## Problem to solve
Gather, from the data below, each line in which the word "recognition" occurs.

*** Information supplied ***

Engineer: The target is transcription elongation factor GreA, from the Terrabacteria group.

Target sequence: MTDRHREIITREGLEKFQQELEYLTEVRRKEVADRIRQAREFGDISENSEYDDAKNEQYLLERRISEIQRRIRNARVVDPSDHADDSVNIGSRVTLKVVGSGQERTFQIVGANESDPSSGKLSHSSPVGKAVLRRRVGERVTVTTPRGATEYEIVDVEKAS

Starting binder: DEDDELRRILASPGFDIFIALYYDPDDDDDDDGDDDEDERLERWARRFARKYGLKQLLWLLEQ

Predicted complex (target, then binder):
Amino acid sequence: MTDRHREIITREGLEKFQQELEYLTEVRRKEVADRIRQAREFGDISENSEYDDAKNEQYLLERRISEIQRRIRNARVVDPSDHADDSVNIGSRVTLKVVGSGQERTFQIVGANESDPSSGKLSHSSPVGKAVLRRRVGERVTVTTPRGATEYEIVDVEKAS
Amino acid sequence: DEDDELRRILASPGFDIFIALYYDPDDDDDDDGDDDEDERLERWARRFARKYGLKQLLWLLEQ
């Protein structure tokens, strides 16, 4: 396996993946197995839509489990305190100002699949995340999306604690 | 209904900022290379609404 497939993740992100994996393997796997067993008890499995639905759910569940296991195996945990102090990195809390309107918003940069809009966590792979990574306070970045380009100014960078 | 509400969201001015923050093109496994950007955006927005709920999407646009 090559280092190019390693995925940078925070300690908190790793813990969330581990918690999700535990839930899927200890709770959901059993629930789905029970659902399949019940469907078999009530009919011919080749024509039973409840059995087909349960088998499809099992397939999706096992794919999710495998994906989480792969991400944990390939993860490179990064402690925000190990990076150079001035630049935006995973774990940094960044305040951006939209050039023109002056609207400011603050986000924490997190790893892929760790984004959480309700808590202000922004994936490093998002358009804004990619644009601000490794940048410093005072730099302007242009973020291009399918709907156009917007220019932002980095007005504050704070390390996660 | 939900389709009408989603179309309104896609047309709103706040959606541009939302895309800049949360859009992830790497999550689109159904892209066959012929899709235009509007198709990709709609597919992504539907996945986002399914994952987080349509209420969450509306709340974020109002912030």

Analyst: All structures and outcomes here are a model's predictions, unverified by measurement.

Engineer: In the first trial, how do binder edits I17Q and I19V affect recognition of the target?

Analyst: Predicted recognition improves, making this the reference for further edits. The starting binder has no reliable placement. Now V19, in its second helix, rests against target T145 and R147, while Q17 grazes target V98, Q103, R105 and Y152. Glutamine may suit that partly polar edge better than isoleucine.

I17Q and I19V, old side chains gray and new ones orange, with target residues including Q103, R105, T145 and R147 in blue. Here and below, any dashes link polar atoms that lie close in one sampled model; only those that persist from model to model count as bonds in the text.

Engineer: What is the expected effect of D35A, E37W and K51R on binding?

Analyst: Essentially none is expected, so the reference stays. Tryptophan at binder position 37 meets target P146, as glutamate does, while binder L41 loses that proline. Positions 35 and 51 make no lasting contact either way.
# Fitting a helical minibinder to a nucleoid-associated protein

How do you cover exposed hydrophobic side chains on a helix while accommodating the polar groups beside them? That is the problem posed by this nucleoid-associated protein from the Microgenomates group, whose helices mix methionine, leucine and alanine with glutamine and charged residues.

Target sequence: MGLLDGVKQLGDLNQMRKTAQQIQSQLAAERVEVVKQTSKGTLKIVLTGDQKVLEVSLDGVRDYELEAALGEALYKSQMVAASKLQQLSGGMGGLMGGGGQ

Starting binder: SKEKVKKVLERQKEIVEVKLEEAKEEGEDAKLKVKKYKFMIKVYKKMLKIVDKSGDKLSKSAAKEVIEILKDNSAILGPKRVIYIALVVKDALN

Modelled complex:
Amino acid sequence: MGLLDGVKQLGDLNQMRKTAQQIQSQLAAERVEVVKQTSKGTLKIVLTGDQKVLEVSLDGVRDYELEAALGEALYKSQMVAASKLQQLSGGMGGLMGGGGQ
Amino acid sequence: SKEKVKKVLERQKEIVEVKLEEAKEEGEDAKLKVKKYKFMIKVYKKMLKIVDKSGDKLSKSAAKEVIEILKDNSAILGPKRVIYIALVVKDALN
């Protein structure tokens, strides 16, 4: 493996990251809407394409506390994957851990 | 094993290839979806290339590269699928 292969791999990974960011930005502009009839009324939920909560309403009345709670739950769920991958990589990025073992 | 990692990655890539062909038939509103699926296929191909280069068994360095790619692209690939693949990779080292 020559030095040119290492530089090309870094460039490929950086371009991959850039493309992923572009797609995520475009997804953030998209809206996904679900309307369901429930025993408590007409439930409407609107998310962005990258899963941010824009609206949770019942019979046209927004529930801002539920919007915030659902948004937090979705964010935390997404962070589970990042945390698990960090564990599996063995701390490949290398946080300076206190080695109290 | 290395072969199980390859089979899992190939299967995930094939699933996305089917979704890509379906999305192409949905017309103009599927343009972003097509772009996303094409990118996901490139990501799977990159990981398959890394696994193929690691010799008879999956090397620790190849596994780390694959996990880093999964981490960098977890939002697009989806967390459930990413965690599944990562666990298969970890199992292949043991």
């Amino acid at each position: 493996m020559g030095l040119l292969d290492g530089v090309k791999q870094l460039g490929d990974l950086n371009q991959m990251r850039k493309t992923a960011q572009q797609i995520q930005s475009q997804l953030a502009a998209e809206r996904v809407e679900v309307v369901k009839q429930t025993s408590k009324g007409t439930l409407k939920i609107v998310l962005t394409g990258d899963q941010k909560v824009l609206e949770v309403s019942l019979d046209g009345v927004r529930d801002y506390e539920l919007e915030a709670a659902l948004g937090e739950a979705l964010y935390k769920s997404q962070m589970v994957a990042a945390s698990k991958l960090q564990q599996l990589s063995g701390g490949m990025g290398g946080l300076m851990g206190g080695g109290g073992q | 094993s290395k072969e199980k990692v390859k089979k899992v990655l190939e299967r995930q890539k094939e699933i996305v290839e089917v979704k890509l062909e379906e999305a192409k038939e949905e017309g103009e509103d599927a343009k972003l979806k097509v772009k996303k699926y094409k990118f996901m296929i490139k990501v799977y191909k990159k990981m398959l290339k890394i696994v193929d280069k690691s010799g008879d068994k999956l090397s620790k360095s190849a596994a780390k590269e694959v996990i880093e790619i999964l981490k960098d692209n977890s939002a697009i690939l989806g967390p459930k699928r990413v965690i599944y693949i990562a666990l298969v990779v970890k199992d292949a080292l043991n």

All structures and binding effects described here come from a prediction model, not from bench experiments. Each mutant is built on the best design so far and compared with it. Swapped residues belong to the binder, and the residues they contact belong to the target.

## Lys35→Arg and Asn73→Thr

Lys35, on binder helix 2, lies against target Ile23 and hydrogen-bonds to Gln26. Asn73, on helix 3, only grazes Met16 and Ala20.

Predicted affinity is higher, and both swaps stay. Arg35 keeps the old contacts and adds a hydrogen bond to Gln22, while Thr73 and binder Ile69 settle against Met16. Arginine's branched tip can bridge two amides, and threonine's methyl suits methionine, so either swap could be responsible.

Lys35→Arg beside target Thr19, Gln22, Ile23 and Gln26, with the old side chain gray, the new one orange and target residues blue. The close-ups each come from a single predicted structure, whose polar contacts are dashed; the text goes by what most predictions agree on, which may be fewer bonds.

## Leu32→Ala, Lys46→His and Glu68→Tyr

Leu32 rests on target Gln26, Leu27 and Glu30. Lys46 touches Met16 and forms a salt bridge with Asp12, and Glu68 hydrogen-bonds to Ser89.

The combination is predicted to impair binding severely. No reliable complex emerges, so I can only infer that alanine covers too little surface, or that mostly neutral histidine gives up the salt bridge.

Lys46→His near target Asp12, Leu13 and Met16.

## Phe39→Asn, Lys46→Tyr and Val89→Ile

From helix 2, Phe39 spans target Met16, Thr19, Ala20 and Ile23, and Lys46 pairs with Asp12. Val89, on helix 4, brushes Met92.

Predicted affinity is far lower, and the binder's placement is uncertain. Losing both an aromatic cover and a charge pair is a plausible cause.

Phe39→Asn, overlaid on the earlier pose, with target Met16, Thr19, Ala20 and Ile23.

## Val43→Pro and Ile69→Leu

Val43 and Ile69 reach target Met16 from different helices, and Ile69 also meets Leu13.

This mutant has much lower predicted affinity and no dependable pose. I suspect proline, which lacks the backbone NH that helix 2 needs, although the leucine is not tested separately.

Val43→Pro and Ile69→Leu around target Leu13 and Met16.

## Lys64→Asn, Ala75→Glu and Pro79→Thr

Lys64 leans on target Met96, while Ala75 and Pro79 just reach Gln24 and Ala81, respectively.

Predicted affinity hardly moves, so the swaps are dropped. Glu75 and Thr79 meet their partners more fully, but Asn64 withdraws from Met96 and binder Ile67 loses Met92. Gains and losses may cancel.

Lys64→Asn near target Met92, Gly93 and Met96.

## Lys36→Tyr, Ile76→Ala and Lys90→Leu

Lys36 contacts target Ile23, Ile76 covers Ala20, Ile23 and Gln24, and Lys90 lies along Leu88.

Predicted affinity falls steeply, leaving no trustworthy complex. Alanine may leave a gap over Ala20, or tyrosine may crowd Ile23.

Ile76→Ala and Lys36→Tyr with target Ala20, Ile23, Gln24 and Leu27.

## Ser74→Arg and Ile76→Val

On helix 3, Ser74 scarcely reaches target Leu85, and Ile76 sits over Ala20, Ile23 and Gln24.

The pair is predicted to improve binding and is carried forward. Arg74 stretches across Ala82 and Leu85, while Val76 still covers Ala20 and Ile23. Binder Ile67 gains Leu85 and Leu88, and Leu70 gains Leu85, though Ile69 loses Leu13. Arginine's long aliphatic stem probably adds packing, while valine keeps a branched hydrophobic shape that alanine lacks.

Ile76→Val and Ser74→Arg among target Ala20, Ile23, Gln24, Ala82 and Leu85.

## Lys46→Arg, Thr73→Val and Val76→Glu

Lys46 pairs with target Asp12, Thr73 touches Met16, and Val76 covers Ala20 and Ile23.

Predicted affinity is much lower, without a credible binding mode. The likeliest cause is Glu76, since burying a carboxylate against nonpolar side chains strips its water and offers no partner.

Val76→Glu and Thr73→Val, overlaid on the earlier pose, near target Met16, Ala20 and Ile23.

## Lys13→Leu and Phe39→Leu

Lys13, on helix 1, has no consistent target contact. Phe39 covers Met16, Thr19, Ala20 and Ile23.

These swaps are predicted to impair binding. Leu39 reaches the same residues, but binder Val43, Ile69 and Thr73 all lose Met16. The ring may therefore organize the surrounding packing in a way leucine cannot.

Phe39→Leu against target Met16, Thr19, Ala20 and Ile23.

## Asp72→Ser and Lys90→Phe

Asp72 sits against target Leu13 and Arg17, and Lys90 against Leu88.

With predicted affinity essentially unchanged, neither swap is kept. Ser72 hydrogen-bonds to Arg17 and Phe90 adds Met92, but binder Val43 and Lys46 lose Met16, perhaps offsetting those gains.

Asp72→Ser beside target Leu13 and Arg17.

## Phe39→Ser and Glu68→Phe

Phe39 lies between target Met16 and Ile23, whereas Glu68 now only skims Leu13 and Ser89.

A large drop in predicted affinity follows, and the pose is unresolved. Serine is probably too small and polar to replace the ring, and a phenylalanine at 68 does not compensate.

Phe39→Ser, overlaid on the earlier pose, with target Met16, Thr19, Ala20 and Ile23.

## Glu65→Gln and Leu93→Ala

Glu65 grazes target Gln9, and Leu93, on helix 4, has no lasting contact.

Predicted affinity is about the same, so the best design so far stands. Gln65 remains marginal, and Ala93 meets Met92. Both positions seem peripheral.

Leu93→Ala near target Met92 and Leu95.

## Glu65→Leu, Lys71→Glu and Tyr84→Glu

*** End of Information supplied ***

## Response to this task
Engineer: In the first trial, how do binder edits I17Q and I19V affect recognition of the target?
Analyst: Predicted recognition improves, making this the reference for further edits. The starting binder has no reliable placement. Now V19, in its second helix, rests against target T145 and R147, while Q17 grazes target V98, Q103, R105 and Y152. Glutamine may suit that partly polar edge better than isoleucine.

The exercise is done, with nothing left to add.